I stood there waiting, all the while knowing how cruel it was even to ask.

A choice between the Colonel Sahib and my mother on one side, and me on the other.

I knew I would remember the expression in his eyes for the rest of my life.

“Bess-” he began, and then choosing his words carefully, he gave me a name. “I make no promises that your appeal to this man will succeed. Your father has more authority than I ever will. But it’s worth a try.”

He turned away from me, looking down the sloping churchyard with its row after row of gravestones under shady trees, and on to the rooftops of the village beyond. “My head tells me you should go back to France. No one will ever know the number of men who owe their lives to you and women like you. At the same time my heart-Bess, call me superstitious, if you like. But I don’t wish to find out if the third time you come close to dying, we will lose you.” He moved his gaze to the window high in the Saxon tower, as if looking for answers there. “When I got to France, I was told you were dying. That there was nothing more to be done.”

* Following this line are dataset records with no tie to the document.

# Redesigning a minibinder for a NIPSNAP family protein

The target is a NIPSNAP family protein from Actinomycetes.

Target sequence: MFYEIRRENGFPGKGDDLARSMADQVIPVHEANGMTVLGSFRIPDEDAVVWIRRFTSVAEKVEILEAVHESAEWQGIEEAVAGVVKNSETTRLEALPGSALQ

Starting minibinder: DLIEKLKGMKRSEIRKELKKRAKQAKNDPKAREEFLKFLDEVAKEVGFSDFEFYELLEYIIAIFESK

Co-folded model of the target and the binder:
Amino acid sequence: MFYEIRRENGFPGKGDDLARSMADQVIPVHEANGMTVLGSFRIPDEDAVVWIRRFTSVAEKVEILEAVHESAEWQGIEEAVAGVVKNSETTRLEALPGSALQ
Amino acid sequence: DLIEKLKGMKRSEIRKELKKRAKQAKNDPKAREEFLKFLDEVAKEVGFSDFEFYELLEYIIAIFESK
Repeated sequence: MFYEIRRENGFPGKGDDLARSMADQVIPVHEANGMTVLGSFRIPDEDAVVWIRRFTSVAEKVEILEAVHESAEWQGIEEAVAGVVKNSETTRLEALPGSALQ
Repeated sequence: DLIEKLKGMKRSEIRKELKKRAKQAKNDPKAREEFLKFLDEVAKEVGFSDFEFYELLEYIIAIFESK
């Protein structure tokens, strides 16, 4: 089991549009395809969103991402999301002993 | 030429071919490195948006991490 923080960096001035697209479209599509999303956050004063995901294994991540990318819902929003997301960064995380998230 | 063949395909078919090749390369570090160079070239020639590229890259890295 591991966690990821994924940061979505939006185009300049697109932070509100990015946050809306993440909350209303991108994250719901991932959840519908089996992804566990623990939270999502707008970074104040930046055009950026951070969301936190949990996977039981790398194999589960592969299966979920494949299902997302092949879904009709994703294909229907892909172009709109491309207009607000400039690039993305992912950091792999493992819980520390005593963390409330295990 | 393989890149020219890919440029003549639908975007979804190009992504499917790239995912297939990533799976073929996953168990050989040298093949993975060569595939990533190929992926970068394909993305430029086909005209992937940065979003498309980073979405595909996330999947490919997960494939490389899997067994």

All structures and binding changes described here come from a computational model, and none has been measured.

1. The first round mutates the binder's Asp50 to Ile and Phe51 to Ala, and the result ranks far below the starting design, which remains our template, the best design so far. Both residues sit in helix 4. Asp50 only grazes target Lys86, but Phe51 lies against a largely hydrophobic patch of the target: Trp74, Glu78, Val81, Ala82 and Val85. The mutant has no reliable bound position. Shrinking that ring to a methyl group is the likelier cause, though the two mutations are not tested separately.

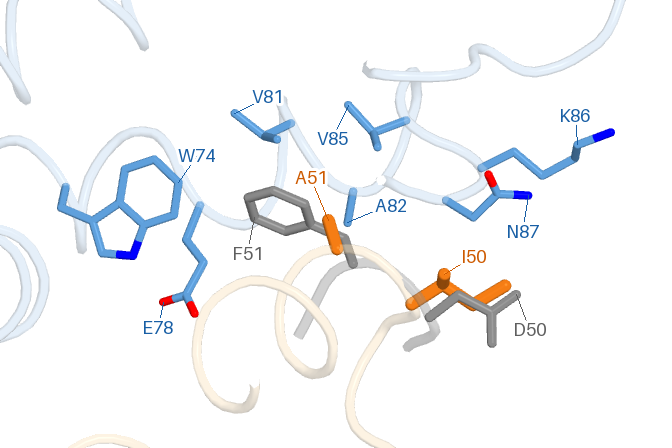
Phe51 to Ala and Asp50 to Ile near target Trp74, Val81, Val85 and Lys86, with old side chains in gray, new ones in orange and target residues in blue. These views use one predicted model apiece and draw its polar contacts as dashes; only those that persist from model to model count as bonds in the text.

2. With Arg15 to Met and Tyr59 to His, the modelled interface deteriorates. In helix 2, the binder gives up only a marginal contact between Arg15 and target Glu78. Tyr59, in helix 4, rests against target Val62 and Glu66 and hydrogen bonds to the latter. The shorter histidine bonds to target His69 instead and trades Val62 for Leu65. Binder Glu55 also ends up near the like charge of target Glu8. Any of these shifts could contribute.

And with that he turned on his heel and went to pack up the remains of the picnic basket, folding the rugs neatly and stowing the lot in the boot of the motorcar.

I stayed where I was, blindly looking at the church porch, wishing I could take back the words I’d spoken. Wishing I hadn’t had to make him choose.

And then he was calling to me, and I walked slowly across to the motorcar, and he helped me inside.